##### Listed records

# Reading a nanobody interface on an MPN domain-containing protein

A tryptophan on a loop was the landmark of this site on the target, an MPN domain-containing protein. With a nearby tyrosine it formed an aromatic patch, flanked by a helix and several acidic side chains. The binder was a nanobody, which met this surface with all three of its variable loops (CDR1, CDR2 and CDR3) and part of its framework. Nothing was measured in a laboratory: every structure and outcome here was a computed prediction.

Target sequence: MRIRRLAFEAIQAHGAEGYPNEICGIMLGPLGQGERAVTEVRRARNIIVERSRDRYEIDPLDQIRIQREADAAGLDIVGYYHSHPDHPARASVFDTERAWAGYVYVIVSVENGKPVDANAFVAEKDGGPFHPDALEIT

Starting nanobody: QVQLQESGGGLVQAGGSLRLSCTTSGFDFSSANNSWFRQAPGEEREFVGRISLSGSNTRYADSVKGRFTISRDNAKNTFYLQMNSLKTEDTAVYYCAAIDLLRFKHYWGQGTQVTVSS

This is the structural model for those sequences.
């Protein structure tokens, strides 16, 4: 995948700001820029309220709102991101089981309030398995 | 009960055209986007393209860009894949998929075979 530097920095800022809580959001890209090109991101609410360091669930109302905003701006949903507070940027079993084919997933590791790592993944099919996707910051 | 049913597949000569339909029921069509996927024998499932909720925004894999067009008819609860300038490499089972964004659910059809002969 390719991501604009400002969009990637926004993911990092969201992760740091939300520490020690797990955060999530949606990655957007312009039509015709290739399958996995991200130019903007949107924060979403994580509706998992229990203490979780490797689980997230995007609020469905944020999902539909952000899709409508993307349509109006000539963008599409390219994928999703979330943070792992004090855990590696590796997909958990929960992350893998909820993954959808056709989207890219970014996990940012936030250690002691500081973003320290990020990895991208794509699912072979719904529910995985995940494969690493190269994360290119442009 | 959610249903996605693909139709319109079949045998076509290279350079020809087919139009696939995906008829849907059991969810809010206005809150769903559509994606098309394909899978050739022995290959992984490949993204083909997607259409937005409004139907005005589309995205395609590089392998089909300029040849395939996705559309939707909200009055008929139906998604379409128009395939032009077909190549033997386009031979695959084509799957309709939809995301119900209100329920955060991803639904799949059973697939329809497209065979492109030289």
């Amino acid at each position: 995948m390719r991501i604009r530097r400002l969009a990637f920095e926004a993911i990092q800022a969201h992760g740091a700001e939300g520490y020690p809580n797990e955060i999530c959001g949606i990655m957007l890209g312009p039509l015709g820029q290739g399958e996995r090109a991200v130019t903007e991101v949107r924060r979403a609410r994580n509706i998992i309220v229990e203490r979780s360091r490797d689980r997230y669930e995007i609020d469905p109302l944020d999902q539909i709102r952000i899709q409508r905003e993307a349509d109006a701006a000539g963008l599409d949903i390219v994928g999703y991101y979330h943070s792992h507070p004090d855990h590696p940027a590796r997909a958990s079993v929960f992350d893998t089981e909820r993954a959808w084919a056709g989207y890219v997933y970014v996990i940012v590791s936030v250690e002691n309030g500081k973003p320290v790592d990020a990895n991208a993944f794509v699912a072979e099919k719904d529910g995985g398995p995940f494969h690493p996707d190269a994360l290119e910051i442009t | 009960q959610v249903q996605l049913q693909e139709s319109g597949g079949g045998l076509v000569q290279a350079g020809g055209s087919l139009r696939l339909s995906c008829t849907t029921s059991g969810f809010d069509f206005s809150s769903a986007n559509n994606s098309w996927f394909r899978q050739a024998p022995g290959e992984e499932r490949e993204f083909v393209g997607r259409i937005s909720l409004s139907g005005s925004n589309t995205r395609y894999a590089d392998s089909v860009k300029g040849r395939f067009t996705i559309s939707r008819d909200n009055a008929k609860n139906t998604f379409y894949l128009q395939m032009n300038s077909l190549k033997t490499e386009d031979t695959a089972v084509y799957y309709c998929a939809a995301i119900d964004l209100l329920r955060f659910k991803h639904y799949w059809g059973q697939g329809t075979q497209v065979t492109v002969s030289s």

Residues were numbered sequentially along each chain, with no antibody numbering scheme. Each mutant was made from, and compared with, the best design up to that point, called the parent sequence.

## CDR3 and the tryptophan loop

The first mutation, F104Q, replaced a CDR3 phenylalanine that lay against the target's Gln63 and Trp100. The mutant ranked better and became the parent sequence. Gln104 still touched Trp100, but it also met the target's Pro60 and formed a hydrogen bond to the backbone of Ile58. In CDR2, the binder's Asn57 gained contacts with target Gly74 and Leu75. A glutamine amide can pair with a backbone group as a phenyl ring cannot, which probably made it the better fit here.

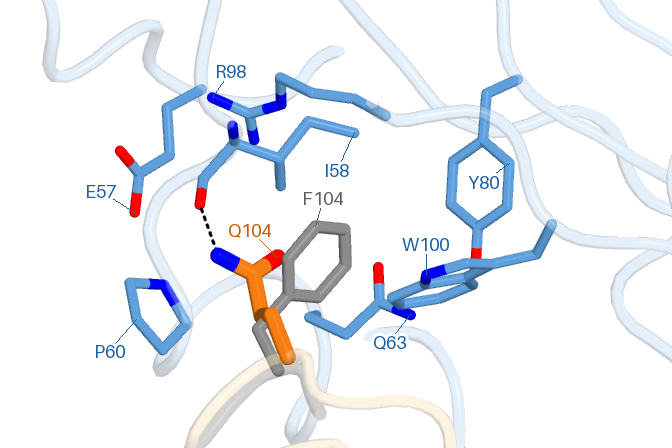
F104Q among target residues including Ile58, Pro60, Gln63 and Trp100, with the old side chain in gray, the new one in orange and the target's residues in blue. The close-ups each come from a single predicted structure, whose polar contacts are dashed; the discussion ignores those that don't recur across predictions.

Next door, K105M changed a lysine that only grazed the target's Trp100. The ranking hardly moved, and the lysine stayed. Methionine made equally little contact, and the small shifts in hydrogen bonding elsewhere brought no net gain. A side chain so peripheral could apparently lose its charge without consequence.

##########

- **Exercise description**
Among the records above, extract exactly the lines from the line with "A tryptophan on" to the line with "This is the", both lines included, and leave out the rest.

- **Your response**
A tryptophan on a loop was the landmark of this site on the target, an MPN domain-containing protein. With a nearby tyrosine it formed an aromatic patch, flanked by a helix and several acidic side chains. The binder was a nanobody, which met this surface with all three of its variable loops (CDR1, CDR2 and CDR3) and part of its framework. Nothing was measured in a laboratory: every structure and outcome here was a computed prediction.

Target sequence: MRIRRLAFEAIQAHGAEGYPNEICGIMLGPLGQGERAVTEVRRARNIIVERSRDRYEIDPLDQIRIQREADAAGLDIVGYYHSHPDHPARASVFDTERAWAGYVYVIVSVENGKPVDANAFVAEKDGGPFHPDALEIT

Starting nanobody: QVQLQESGGGLVQAGGSLRLSCTTSGFDFSSANNSWFRQAPGEEREFVGRISLSGSNTRYADSVKGRFTISRDNAKNTFYLQMNSLKTEDTAVYYCAAIDLLRFKHYWGQGTQVTVSS

This is the structural model for those sequences.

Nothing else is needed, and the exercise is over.